William Shield McFeely (born September 25, 1930) is an American historian. He retired as the Abraham Baldwin Professor of the Humanities emeritus at the University of Georgia in 1997, and has been affiliated with Harvard University since 2006.

McFeely received his B.A. from Amherst College in 1952, and Ph.D. in American Studies from Yale University in 1966. He studied there with, among others, C. Vann Woodward, whose book The Strange Career of Jim Crow was a staple of the Civil Rights Movement. Like Woodward, he sought to employ history in the service of civil rights. His dissertation, later the 1968 book Yankee Stepfather, explored the ill-fated Freedmen's Bureau which was created to help ex-slaves after the Civil War. While at Yale, during the tumultuous years of the American Civil Rights Movement and Black Power movements, he was instrumental in creating the African-American studies program at a time when such programs were still controversial.

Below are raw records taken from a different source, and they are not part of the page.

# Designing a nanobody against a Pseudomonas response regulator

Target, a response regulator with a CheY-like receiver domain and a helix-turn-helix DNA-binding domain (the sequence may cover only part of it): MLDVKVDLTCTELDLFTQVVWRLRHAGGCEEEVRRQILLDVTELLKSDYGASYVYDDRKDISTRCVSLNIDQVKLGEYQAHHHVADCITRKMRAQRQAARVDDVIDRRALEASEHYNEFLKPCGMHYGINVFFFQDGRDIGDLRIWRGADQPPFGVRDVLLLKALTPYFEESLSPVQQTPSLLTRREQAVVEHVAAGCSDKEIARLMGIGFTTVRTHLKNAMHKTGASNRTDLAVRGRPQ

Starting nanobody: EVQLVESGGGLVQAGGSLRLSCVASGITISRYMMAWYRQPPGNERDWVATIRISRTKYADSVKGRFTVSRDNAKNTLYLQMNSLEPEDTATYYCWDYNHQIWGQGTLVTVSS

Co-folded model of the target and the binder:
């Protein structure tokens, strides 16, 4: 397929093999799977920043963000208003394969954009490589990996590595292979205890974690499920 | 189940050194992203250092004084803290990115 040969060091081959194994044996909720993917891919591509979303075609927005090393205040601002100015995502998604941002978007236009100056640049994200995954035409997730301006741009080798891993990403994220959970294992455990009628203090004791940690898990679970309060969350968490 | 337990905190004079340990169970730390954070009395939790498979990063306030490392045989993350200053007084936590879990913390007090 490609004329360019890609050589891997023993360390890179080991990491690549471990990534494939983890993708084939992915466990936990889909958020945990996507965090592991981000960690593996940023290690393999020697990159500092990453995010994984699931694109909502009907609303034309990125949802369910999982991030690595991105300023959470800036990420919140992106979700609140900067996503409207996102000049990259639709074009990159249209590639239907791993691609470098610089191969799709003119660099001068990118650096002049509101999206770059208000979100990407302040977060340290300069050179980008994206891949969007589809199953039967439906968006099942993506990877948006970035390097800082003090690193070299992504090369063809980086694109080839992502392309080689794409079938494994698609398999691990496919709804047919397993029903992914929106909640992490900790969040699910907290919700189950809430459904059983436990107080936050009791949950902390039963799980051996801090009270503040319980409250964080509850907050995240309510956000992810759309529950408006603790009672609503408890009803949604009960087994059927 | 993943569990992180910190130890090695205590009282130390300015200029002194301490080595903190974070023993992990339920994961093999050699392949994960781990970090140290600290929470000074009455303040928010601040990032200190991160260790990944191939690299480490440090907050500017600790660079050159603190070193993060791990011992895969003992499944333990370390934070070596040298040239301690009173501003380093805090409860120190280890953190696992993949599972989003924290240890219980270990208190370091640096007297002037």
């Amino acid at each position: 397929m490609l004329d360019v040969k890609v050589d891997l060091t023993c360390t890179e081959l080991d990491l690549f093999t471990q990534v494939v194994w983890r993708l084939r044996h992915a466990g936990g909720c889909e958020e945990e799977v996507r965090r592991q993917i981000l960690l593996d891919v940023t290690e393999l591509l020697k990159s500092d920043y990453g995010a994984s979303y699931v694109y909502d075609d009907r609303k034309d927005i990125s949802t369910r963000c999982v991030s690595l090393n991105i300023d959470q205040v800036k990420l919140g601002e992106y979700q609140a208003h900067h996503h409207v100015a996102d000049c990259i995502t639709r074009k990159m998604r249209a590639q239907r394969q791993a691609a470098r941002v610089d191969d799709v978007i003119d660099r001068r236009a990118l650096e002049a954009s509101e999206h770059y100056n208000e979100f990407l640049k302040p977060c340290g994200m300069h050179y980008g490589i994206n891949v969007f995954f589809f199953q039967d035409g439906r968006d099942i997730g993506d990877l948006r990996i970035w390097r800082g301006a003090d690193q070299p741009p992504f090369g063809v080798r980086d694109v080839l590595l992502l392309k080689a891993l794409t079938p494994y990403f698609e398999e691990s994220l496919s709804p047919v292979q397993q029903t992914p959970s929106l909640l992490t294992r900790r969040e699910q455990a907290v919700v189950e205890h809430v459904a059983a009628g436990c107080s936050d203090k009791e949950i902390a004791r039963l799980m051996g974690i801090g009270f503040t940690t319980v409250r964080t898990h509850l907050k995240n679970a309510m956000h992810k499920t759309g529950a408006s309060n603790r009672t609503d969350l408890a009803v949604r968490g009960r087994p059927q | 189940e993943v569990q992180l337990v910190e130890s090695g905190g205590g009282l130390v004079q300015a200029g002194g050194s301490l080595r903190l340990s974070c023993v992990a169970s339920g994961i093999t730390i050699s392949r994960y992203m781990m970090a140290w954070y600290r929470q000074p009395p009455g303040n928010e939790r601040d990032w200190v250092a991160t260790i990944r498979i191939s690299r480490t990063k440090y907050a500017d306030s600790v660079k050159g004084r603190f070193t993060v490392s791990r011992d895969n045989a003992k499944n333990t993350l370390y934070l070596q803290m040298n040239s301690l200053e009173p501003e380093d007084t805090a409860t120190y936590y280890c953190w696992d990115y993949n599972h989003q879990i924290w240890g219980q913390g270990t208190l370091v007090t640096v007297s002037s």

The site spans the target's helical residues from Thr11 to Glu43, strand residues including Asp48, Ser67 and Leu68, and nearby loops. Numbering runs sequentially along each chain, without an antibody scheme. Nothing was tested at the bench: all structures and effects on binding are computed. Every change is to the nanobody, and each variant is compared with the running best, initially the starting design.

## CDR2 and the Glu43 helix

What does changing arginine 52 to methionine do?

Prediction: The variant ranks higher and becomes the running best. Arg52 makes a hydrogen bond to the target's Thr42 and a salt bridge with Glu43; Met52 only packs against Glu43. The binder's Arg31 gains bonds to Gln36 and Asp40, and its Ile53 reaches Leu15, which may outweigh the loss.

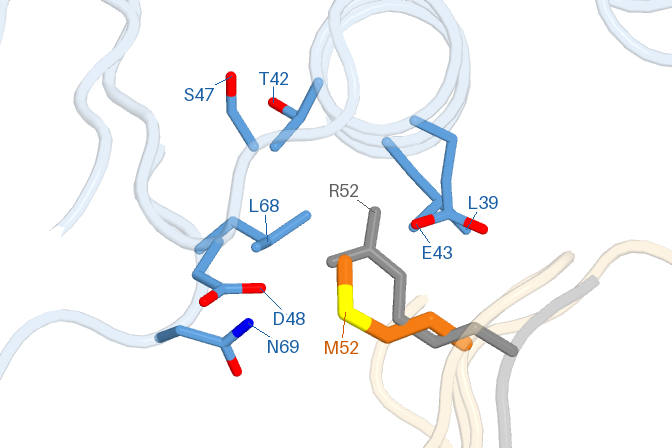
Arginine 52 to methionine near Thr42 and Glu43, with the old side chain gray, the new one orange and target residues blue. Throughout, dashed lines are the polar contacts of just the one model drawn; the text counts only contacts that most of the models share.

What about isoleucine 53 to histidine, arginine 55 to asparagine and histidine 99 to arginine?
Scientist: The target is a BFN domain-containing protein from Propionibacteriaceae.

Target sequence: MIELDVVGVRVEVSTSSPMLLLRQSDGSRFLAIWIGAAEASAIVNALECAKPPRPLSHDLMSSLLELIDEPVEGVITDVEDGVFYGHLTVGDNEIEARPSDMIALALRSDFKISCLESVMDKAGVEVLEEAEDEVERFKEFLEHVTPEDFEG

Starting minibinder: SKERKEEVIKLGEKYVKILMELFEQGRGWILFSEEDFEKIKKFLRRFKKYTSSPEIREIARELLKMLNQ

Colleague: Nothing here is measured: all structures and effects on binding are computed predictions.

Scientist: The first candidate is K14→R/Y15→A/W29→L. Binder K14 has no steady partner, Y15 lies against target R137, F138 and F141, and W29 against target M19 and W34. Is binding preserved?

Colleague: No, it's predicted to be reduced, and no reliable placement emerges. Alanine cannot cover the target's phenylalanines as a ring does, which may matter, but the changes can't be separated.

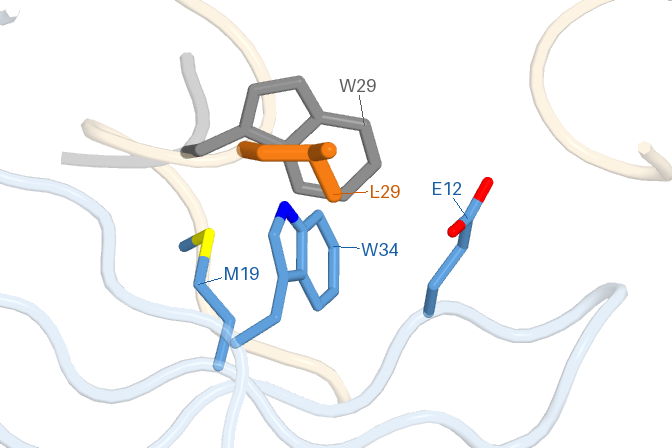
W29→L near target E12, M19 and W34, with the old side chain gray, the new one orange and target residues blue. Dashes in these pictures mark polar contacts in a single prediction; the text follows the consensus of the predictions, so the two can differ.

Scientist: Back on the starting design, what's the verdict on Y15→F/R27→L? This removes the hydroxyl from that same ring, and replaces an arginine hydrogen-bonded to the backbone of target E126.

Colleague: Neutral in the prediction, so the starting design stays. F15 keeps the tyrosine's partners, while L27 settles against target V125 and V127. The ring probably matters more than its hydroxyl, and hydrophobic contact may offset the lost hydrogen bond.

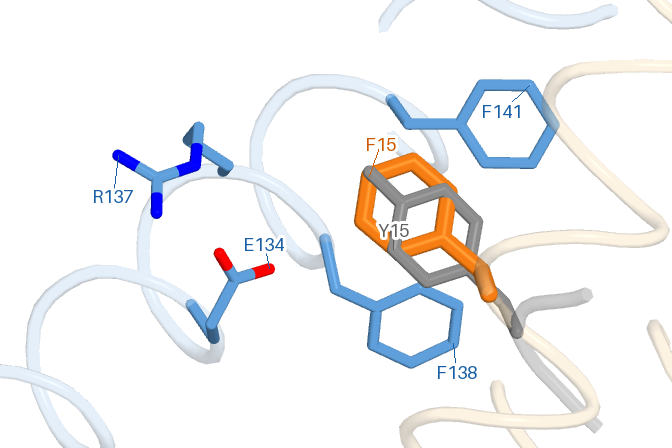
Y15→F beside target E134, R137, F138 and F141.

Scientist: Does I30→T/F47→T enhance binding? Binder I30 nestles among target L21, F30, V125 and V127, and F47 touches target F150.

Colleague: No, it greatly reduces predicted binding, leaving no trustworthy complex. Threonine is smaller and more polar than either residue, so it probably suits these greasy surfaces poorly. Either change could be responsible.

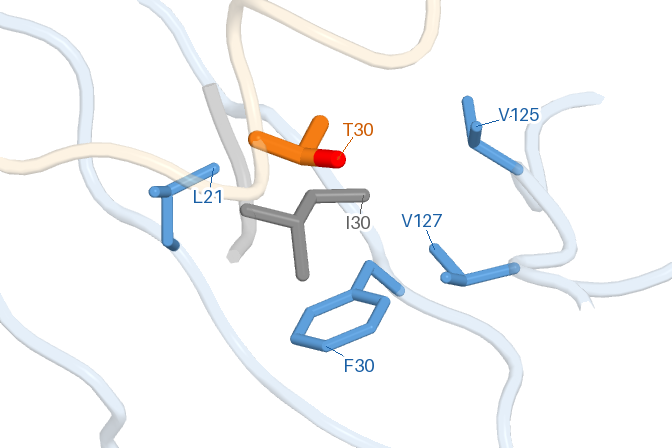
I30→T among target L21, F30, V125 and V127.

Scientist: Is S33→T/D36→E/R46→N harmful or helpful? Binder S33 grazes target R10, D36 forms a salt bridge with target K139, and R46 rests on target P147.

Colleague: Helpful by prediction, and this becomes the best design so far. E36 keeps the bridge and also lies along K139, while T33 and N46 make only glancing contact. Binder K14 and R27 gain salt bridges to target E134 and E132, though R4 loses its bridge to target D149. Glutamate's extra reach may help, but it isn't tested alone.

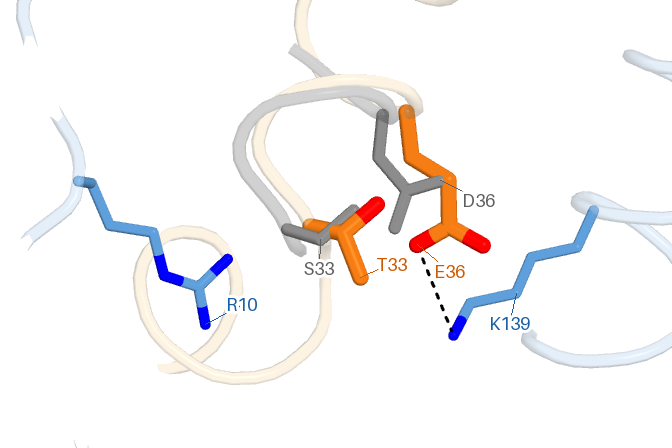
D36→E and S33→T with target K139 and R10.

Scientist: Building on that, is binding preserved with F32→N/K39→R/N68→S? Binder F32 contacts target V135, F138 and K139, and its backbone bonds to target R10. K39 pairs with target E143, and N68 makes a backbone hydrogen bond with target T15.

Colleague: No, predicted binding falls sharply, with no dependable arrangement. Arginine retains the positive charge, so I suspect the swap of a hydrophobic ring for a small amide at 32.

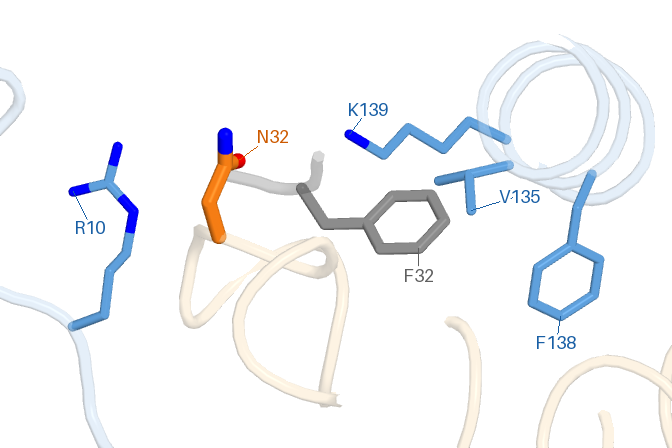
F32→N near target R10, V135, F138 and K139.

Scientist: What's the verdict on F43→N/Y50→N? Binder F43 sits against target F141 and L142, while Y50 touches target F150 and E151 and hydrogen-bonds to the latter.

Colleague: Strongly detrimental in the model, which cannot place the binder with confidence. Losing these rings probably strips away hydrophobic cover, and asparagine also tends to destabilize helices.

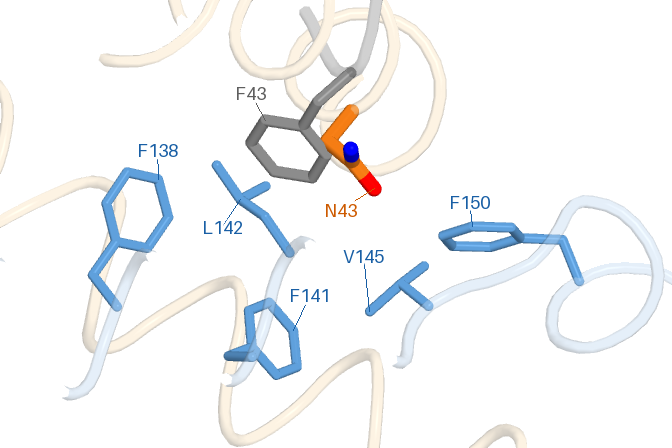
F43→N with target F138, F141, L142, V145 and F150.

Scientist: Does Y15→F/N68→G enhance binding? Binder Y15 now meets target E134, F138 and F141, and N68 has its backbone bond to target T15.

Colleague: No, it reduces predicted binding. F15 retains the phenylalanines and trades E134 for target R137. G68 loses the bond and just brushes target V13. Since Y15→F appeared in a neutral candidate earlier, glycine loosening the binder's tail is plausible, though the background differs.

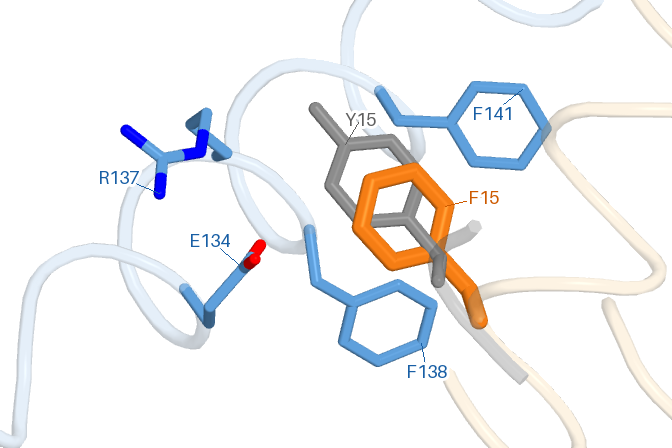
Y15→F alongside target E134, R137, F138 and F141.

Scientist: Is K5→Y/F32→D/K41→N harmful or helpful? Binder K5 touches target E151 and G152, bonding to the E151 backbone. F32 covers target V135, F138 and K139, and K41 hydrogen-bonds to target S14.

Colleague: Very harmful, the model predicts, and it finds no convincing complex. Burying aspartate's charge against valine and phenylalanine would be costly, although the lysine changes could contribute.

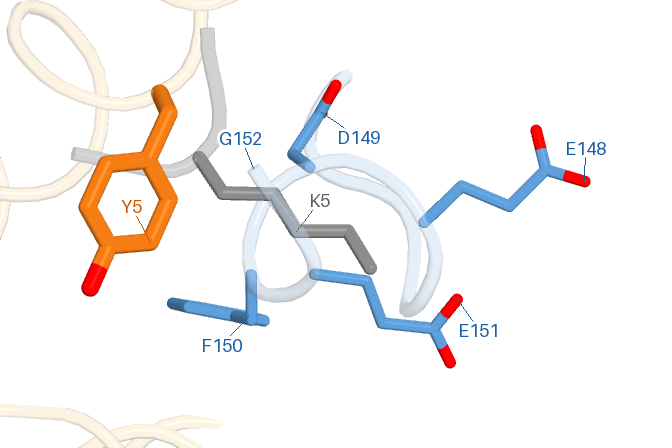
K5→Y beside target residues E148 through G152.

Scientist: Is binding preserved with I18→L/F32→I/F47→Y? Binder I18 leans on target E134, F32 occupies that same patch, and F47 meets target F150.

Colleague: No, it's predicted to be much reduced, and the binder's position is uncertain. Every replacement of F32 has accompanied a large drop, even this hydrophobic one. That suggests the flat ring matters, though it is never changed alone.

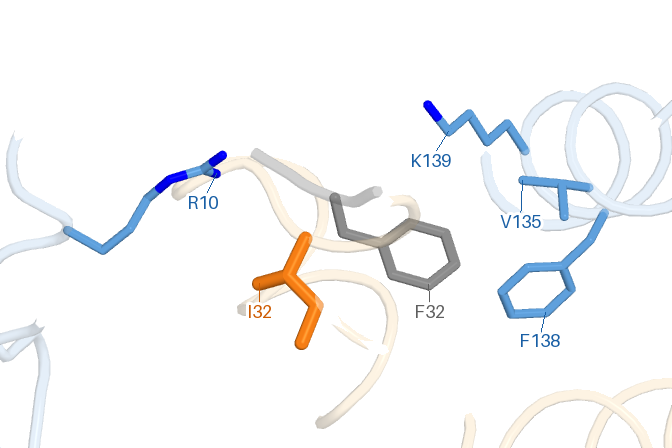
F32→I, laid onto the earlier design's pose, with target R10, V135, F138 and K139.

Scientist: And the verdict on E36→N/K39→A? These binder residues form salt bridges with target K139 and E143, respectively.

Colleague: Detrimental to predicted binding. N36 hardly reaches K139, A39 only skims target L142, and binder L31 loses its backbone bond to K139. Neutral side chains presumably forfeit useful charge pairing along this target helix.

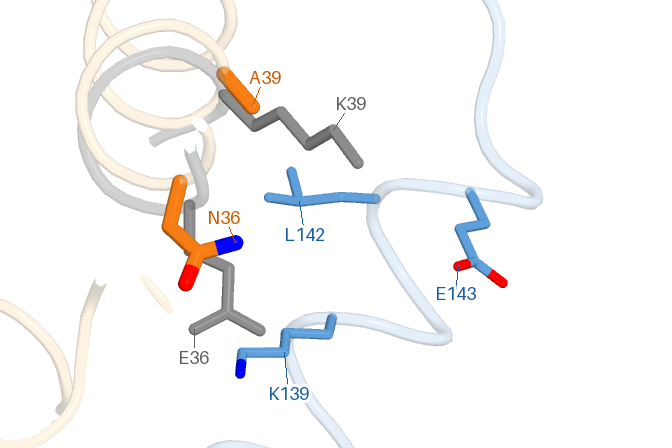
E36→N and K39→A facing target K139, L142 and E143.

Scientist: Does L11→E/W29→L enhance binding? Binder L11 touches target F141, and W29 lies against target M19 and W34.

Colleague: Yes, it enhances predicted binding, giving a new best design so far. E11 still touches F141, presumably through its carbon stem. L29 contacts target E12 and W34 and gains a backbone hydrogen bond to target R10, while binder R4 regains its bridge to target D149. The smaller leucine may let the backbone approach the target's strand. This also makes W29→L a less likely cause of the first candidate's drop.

He taught for 16 years at Mount Holyoke College before joining the University of Georgia in 1986 as the Constance E. Smith Fellow. McFeely won the 1982 Pulitzer Prize for Biography or Autobiography for his 1981 biography of Ulysses S. Grant, which portrayed the general and president in a harsh light. He concluded that Grant "Did not rise above limited talents or inspire others to do so in ways that make his administration a credit to American politics."McFeely retired in 1997. He was a fellow at Harvard's Radcliffe Institute for Advanced Study during the 2006-2007 academic year, where he studied Henry Adams and his wife Clover Adams, and Clarence King and his wife Ada Copeland King. He is a visiting scholar and associate member of Harvard's Afro-American Studies Department and an associate of their Humanities Center.